From revelations about an undeclared election donation to allegations of conflicts of interest in wage negotiations when he was a union boss to royal commissioner Dyson Heydon questioning his credibility, Shorten’s two days of grilling did him plenty of damage.

And the royal commission report is still to come.

But the most telling aspect of Shorten’s performance in the box is that it would have reinforced all the doubts about him that have been growing in voters’ minds since he assumed the leadership 18 months ago.

Two opinion polls at the start of the week illustrated how Shorten has now joined Abbott at the bottom of the popularity trough. Voters are not impressed by either leader.

For all the talk about Abbott fighting back since the attempt to spill him from the Liberal leadership early in the year, he is still on the nose.

And, despite going all out on national security and abandoning economic reform in favour of shameless populism, he has still not got the Coalition out of the electoral danger zone.

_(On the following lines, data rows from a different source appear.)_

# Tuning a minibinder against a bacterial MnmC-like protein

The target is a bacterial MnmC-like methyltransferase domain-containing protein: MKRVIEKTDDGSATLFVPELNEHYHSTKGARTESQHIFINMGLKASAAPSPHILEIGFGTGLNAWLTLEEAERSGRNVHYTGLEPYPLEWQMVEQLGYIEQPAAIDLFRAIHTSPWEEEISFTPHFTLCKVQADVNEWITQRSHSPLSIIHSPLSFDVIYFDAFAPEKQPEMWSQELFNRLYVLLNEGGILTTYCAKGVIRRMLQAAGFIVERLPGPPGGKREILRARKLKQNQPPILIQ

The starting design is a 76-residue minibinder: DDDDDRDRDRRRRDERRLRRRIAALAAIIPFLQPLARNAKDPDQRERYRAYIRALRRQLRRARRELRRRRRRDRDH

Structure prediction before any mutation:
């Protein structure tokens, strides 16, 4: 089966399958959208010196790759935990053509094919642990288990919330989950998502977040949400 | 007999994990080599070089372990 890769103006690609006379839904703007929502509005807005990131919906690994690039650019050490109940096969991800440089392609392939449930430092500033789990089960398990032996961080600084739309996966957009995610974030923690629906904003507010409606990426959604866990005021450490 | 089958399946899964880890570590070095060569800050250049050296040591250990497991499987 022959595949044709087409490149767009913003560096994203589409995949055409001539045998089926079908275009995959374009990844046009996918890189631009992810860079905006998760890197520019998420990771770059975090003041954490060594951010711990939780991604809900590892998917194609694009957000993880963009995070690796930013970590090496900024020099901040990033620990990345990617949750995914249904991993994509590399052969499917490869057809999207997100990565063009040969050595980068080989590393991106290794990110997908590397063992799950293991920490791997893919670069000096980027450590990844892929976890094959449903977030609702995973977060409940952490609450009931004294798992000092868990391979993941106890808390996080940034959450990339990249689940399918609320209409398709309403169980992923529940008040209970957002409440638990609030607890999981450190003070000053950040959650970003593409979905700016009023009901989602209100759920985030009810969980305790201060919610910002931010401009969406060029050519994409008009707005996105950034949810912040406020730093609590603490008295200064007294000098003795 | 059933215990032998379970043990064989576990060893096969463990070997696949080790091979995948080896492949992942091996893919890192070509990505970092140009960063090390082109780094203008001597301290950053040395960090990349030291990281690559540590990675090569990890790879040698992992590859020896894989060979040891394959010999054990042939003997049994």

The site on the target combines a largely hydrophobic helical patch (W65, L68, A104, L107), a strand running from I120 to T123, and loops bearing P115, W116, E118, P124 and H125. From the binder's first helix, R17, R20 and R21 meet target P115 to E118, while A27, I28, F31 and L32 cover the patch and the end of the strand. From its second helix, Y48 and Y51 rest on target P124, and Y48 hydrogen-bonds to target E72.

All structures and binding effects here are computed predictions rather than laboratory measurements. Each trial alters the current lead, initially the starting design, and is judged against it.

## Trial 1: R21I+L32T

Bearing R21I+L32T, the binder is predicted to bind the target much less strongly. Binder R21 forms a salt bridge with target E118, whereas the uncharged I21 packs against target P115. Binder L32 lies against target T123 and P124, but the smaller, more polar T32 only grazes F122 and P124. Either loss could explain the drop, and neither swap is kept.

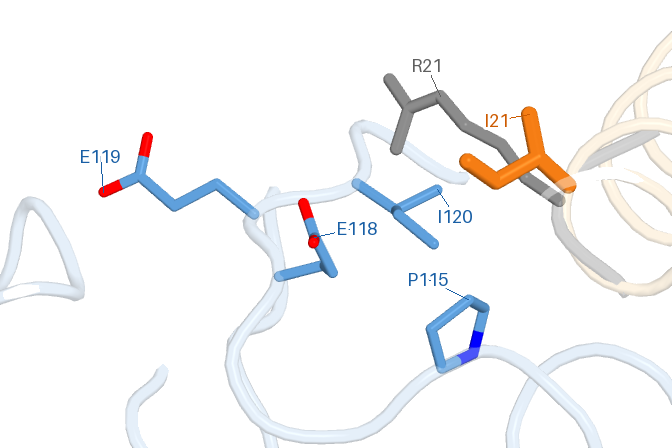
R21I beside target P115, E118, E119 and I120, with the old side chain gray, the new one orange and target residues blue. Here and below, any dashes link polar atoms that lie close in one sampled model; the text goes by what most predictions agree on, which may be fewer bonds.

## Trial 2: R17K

At 39 per cent or 40 per cent, depending on which poll you favour, the Coalition’s primary vote is still below the level required for victory. One Liberal MP said yesterday: “Voters have stopped yelling at us but they still don’t like us.”

And Abbott’s stubborn continuation of the war against the ABC’s Q&A program, complete with the silly instruction to ministers to boycott it, has again raised questions about his judgment. It ignores advice from Liberal pollster Mark Textor and party director Brian Loughnane to avoid distractions and ideology and concentrate on mainstream issues of direct concern to voters.

Abbott is convinced that, with Shorten as Opposition Leader, he could start an election campaign four points behind and win. That may well be true.

Quite a few Liberals, though, say privately that it would not be true if Abbott faced someone — anyone? — other than Shorten.

“Labor would win with just a good, stock player,” one of them said yesterday.

Shorten, however, is unlikely to admit, even to himself, that he is an impediment to Labor’s election hopes. Expect him to stumble on.